Children are particularly vulnerable to the dangers of migration, especially if they are traveling alone. “Family unity is integral to children’s development,” said Marisol Quiceno, MSF advocacy representative. “They need the support and protection of their family to avoid traumas that may affect their personal and social development.”

"A boy came recently for a mental health consultation because his parents died and he was left with his three siblings, who were all taking care of each other. When his parents died, he was forced to migrate to support his other siblings. In his consultation, the boy told me he missed his grandmother very much and, as a coping mechanism, he prayed every day for his little brothers and his family." 

Drawing of a boy with birds.

Drawing of two people swimming next to sharks.

Drawing of a grandfather helping a child ride a bike.

The impact of inhumane border policies

In Mexico, the majority of people seeking safety are from Central American countries like Honduras, El Salvador, and Guatemala—countries facing gang violence that is so severe, it’s on par with war zones in other countries where Doctors Without Borders works. In addition to violence, poverty, and climate disasters are also driving forces behind migration.  

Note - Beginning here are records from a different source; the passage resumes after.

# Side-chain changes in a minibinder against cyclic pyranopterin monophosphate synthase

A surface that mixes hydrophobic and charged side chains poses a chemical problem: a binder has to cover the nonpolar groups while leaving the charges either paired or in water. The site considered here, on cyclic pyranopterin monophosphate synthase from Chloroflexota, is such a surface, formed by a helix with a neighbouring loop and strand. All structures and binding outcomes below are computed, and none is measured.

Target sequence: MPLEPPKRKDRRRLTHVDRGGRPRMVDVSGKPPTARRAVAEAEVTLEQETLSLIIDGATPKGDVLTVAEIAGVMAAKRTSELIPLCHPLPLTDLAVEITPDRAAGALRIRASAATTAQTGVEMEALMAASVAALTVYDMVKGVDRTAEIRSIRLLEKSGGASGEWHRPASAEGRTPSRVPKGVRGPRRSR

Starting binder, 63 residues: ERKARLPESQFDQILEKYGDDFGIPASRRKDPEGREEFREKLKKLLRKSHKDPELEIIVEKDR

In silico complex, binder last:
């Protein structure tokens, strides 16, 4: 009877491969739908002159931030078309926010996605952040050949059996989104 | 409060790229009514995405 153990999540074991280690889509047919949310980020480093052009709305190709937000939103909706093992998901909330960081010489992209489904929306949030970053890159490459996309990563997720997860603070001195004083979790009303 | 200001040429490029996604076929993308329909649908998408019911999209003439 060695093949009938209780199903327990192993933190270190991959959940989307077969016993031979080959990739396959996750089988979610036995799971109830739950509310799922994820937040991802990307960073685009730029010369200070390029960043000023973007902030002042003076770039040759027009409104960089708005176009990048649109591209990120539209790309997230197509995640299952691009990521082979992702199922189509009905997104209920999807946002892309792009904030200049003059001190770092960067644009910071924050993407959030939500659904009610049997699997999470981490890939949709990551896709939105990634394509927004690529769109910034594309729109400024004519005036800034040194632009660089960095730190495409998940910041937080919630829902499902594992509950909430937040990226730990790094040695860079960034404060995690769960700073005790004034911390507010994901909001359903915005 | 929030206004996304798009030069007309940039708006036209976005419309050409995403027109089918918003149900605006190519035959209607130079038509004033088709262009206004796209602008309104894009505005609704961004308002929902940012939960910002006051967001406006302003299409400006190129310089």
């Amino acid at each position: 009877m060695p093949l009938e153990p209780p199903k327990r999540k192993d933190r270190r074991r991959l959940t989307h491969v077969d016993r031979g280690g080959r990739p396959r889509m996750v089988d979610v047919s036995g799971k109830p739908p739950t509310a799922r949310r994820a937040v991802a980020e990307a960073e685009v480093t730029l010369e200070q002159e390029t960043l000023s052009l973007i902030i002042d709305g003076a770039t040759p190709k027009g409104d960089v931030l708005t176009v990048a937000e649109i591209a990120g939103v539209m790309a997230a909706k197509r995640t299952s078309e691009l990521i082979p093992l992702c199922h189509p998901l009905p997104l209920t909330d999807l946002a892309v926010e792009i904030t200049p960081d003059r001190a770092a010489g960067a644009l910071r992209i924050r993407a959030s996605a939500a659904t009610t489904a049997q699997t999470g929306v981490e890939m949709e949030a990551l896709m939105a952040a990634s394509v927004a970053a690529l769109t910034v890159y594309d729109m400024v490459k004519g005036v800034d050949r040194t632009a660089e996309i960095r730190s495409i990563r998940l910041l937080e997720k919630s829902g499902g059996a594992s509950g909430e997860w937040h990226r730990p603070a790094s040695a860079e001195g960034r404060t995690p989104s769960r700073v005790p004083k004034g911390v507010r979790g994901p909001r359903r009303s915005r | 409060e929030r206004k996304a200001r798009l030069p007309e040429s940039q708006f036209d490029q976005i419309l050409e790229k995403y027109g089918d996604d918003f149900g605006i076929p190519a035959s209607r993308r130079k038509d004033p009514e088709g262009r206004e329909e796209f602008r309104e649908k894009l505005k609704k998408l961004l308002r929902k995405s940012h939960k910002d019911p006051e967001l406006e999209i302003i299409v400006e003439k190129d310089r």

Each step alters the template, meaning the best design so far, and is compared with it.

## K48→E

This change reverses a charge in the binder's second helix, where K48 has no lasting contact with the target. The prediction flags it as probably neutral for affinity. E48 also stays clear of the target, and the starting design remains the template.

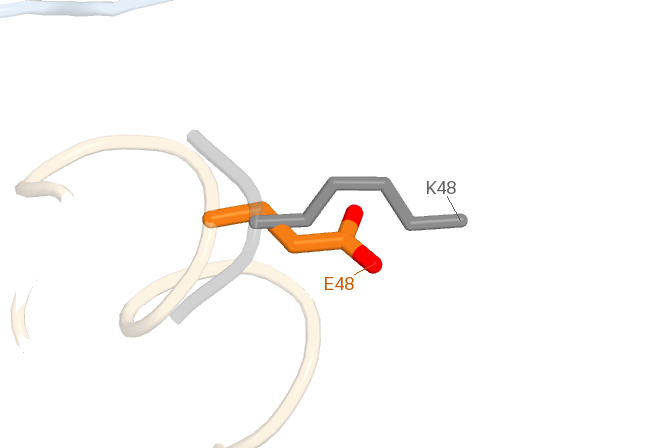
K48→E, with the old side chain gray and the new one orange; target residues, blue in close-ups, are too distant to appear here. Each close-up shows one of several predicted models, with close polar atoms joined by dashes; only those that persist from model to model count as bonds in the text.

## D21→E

In cities along the US-Mexico border including Reynosa, inhumane US border policies and inadequate humanitarian responses from both US and Mexican governments have resulted in terrible conditions for people seeking safety. In makeshift camps and shelters, many live without cover from rain and extreme temperatures, and lack access to basic services like food, water, and sanitation. Others may live on the streets or wind up in detention facilities, including children. 

Drawing of a mother and child saying goodbye.

Drawing of a border patrol officer

Drawing of a person in detention.

How we're responding to the needs of migrant children

Doctors Without Borders teams working throughout the Central American migration route witness the physical and psychological impact of migration on children, particularly on those under five years old, who make up a large portion of consultations. In 2022, our teams provided more than 108,510 medical and 10,183 mental health consultations to migrants and asylum seekers, including thousands of minors. Between January and April 2023 alone, Doctors Without Borders in Mexico treated 2,378 migrant children under the age of five.

Our teams treat health problems like respiratory infections, acute diarrhea, skin conditions, and other gastrointestinal diseases, which are the most frequent diagnoses for children under five. We also see the effects of psychological trauma. Children, like adults, may experience post-traumatic stress disorder (PTSD), anxiety, grief, and depression resulting from their experiences along the migration route and in the countries they have fled—often with deeper, longer-lasting impact due to their young age. 

"Did you know that when baby birds are born and are tiny, their parents hide them under their wings so that the rain doesn't fall on them? They protect them, just like our moms protect us from everything bad."

"Saben que los pájaros, por, cuando nacen los pajaritos chiquitos, ellos los esconden abajo de sus alas para que, para que no les caiga el agua cuando llueve, ellos los protegen. Así como nuestras mamás nos protegen a nosotros de todo lo malo."
Drawing of a mother holding her child as they flee through the Americas.

During mental health activities and consultations carried out by our teams, these children report feeling sadness, nostalgia for their old lives, fear, worry, and constant stress due to both the traumas survived along the migration route and the deplorable conditions they’re forced to live in—whether in overcrowded shelters, makeshift camps, or the street.

The animations featured in the "Little Birds" documentary are based on the children’s drawings and center the voices of those who suffer the impacts of harmful US and Mexico immigration policies. The workshop is an example of how Doctors Without Borders tailors our psychosocial activities to the critical needs of children—for whom even the simple act of holding a crayon may allow them to access feelings they cannot express in words.